SWITZERLAND – Nestlé, the world’s largest food & beverage company, intents to raise the prices of its food products further this year to offset higher products to offset higher production costs that it has yet to fully pass on to consumers.

Chief Executive Mark Schneider told a German newspaper Frankfurter Allgemeine Zeitung in an interview that its latest price increases will not be as steep as they were in 2022, but “they have some catching up to do over the full year.”

In the first nine months of 2022, the maker of KitKat chocolate bars and Nescafe reported organic sales growth of 8.5%, of which price rises accounted for 7.5 percentage points.

At the same time, Nestlé is planning to wind down its frozen meals and pizza business in Canada over the next six months driven by its strategy to focus on categories that support long-term business growth and allow for reinvestment, especially in ‘priority categories’.

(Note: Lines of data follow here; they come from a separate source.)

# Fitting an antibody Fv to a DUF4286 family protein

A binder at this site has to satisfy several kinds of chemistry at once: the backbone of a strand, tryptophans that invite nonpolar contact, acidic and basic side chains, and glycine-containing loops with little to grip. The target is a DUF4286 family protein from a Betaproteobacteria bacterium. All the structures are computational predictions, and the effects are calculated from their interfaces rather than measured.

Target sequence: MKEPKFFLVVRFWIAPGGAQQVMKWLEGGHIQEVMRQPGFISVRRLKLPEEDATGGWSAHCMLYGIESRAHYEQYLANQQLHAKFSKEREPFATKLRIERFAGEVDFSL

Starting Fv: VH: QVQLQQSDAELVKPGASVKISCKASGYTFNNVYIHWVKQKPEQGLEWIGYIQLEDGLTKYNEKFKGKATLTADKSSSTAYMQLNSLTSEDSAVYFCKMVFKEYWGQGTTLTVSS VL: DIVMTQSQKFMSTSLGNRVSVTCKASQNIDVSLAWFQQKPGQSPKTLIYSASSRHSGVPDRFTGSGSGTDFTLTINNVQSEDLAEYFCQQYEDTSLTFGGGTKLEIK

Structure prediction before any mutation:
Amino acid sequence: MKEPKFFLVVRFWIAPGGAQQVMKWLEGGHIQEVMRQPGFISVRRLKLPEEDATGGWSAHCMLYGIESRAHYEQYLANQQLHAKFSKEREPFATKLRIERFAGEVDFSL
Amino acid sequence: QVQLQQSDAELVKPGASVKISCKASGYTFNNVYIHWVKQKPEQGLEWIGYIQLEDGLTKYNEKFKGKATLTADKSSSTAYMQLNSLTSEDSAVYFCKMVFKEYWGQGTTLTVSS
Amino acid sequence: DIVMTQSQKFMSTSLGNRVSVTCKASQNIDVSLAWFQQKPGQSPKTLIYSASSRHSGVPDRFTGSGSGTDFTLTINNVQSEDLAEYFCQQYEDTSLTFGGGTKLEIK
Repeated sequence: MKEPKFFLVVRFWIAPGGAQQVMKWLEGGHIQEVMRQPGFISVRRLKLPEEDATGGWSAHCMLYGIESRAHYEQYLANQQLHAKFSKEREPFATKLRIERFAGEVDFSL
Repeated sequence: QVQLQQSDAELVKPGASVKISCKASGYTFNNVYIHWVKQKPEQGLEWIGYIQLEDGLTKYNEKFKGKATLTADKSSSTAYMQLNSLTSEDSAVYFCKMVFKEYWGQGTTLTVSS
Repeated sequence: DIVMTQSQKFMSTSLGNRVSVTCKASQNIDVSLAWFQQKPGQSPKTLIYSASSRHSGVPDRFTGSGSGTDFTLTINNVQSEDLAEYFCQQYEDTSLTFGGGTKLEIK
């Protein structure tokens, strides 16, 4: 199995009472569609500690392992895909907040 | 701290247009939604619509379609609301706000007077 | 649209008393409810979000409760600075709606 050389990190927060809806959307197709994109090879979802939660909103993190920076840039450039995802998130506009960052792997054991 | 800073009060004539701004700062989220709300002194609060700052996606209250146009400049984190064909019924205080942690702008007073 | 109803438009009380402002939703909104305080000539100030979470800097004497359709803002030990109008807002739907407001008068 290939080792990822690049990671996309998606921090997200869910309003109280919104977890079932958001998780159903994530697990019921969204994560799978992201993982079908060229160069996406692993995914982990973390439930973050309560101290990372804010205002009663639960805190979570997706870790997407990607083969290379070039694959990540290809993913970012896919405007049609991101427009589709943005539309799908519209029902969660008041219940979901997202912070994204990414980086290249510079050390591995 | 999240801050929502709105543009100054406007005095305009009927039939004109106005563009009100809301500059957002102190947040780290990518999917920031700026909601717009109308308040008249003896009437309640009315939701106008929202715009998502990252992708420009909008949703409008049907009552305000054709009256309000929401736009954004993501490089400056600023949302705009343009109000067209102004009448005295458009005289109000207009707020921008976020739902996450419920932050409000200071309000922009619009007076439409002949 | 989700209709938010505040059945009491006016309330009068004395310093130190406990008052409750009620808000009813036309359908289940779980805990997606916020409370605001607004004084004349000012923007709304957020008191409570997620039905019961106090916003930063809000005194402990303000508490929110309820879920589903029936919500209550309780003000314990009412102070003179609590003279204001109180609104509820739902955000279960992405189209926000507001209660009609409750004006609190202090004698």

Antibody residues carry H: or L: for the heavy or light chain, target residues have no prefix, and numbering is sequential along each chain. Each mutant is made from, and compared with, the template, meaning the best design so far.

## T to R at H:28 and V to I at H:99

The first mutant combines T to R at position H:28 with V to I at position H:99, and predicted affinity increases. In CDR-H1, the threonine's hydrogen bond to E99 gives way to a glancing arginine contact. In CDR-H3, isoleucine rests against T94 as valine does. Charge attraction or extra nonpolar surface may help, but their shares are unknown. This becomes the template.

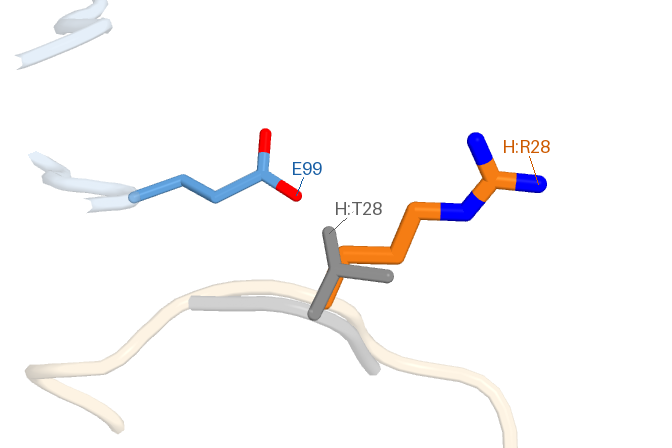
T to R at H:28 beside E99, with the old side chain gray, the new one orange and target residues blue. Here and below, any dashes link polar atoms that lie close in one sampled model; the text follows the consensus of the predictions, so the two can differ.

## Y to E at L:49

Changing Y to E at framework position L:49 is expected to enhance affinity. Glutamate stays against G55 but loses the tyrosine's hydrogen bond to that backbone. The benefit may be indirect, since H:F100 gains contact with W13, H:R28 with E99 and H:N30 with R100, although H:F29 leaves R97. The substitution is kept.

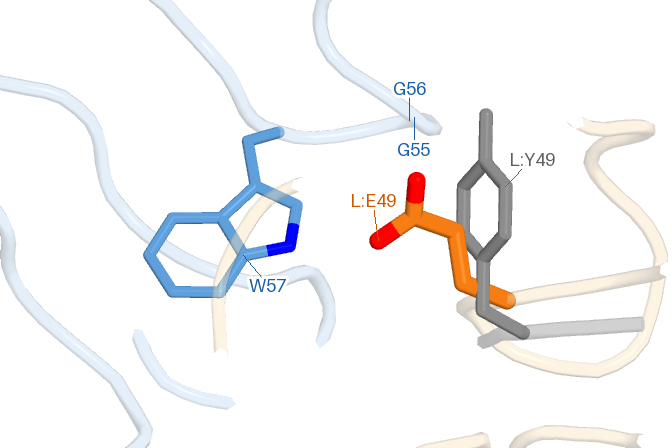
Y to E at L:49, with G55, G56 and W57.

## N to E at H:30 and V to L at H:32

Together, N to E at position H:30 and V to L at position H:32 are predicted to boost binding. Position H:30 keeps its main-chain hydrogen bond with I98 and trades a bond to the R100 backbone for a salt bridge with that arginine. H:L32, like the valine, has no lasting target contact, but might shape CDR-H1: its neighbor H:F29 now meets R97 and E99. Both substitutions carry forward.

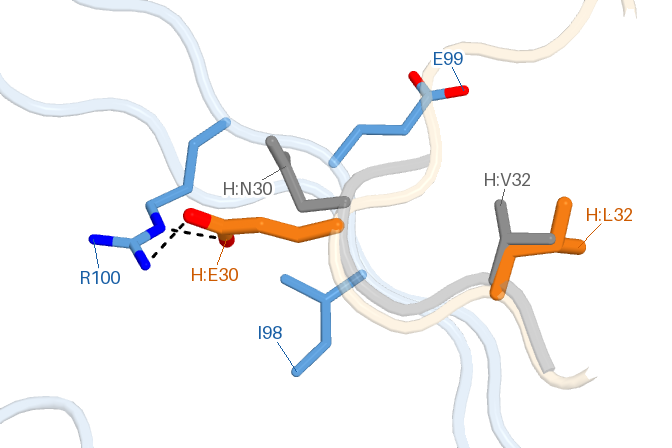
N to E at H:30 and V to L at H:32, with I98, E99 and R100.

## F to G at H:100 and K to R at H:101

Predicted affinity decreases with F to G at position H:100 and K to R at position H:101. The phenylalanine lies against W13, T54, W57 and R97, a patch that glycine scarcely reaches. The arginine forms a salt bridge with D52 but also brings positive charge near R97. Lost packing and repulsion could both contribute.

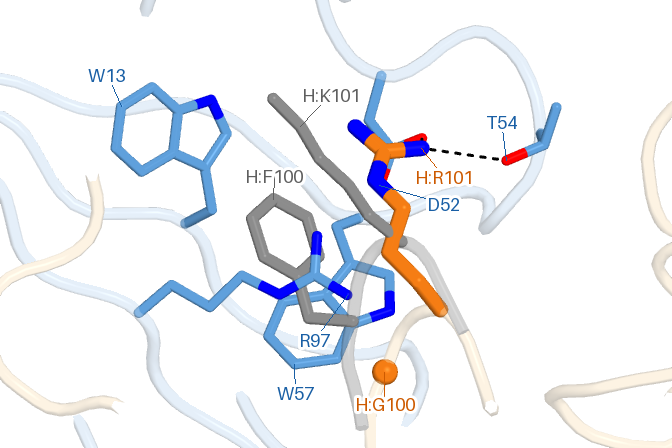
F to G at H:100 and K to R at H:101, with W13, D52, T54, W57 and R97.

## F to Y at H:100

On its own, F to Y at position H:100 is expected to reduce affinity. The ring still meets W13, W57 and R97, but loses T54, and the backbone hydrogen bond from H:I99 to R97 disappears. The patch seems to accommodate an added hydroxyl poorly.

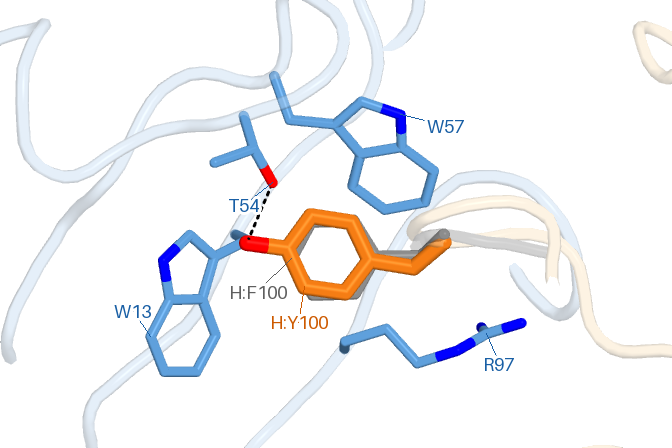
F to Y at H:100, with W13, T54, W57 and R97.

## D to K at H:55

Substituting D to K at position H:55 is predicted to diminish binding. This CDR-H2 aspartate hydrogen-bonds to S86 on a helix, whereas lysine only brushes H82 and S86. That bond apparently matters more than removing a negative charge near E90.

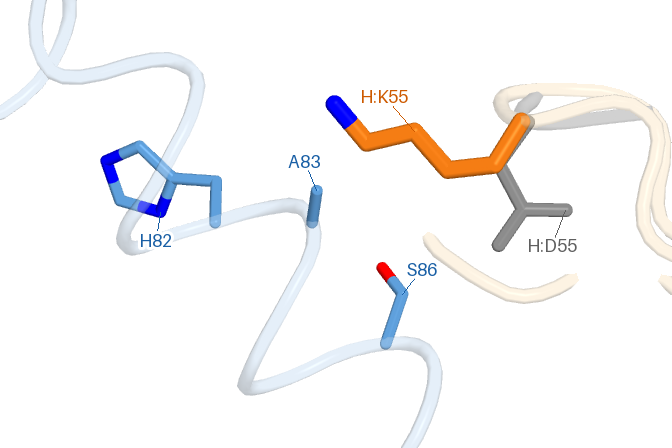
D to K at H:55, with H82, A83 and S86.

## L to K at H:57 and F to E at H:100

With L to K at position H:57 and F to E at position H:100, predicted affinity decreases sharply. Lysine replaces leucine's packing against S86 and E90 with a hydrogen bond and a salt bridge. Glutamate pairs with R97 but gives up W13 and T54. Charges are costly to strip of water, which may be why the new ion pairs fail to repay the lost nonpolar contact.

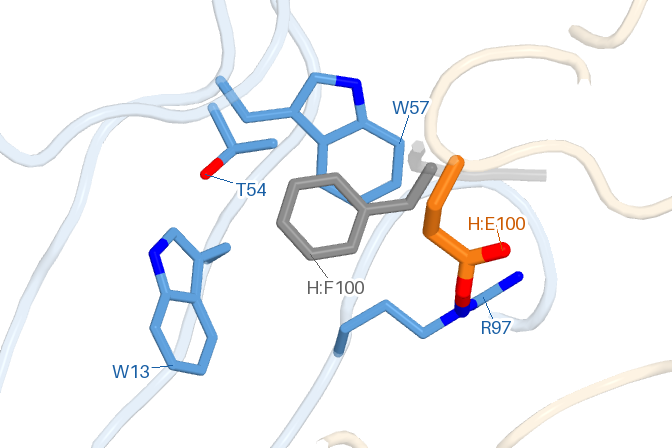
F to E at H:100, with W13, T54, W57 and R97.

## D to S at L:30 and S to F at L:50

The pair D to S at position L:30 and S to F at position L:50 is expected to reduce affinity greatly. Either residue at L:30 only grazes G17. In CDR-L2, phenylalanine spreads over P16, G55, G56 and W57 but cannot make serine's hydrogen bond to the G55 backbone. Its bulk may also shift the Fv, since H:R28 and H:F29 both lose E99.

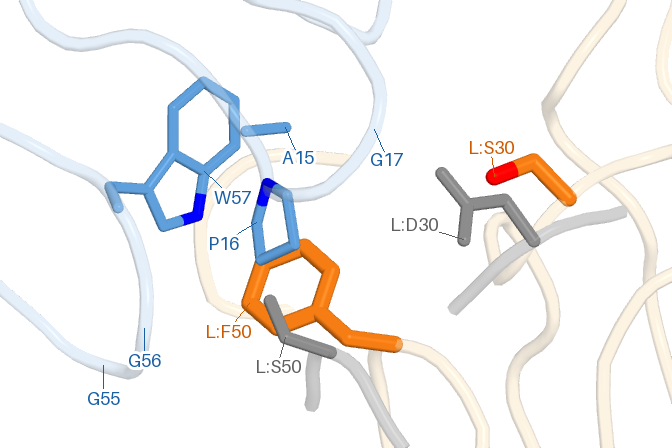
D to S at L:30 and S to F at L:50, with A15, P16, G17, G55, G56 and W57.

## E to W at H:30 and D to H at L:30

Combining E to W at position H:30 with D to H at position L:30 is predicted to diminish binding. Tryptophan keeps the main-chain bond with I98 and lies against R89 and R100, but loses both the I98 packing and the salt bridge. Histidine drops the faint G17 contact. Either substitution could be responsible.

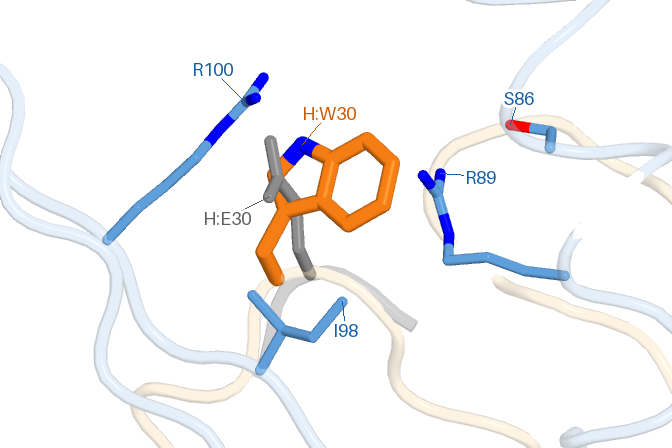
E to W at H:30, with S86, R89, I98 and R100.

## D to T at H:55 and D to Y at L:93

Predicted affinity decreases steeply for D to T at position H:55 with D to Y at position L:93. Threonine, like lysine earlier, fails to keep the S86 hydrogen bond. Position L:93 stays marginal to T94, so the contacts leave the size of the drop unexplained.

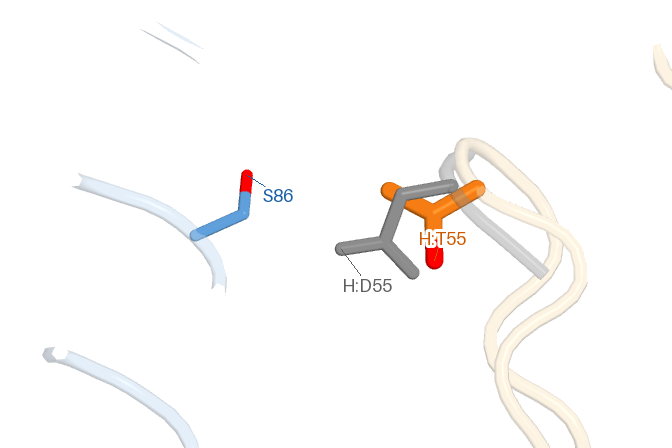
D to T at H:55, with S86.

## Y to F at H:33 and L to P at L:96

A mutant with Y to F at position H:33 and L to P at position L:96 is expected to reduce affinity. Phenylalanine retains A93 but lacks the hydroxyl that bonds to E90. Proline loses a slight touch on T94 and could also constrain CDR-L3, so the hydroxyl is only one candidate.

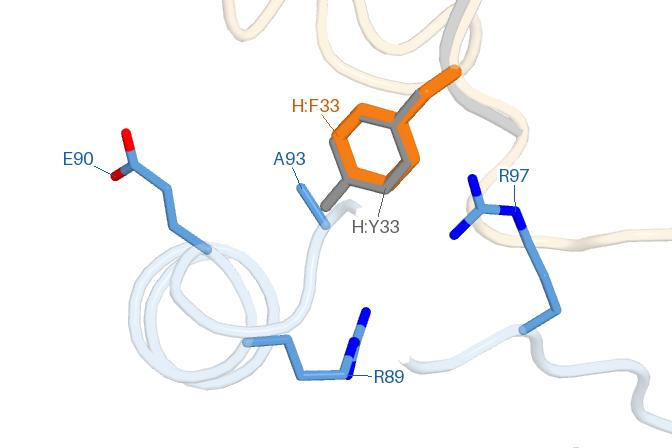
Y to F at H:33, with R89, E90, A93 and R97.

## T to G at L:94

The frozen products on the list are pizza brand Delissio and prepared meal brands Stouffer’s, Lean Cuisine, and Life Cuisine.

John Carmichael, the CEO of Nestlé’s Canadian arm, said: “Nestlé Canada attributes much of its long-term success to its ability to adapt and evolve within the industry. This decision enables us to further invest in priority categories. We remain open to enhancing our portfolio where it makes sense for our business.”

In a statement, the Canadian unit of Swiss multinational food and drink processing conglomerate corporation said the priority categories are: confectionery; coffee and beverages; ice cream; infant foods and supplements; health science products; food service; waters; and pet food.

Nestlé does not have a factory in Canada that manufactures any of its frozen meals or pizza products. The Canadian arm which employs 3,700 people in 12 locations, manufactures and/or distributes brands in Canada, including Kit-Kat chocolate, Haagen-Dazs ice cream, Nescafe coffee, and Perrier water.

Meanwhile, a Swiss German-language newspaper NZZ has reported that Nestlé continues to sell and produce a wide range of food products, as well as recruit staff in Russia, despite its announcement that it would reduce its range of products in the country to “essential” goods such as baby milk on a wake of Russia’s war on Ukraine.

The NZZ observes that there are no indications that local Nestlé factories have stopped production or carried out ‘major rounds of layoffs’.

According to the newspaper, Nestlé’s Russian subsidiary seems to be continuing to recruit staff with 110 Nestlé Russia vacancies advertised on the Headhunter portal, one of the country’s most important online job portals.

In addition, the article also noted that there is no shortage of foreign brands available at shops despite an exodus of Western companies triggered by the war.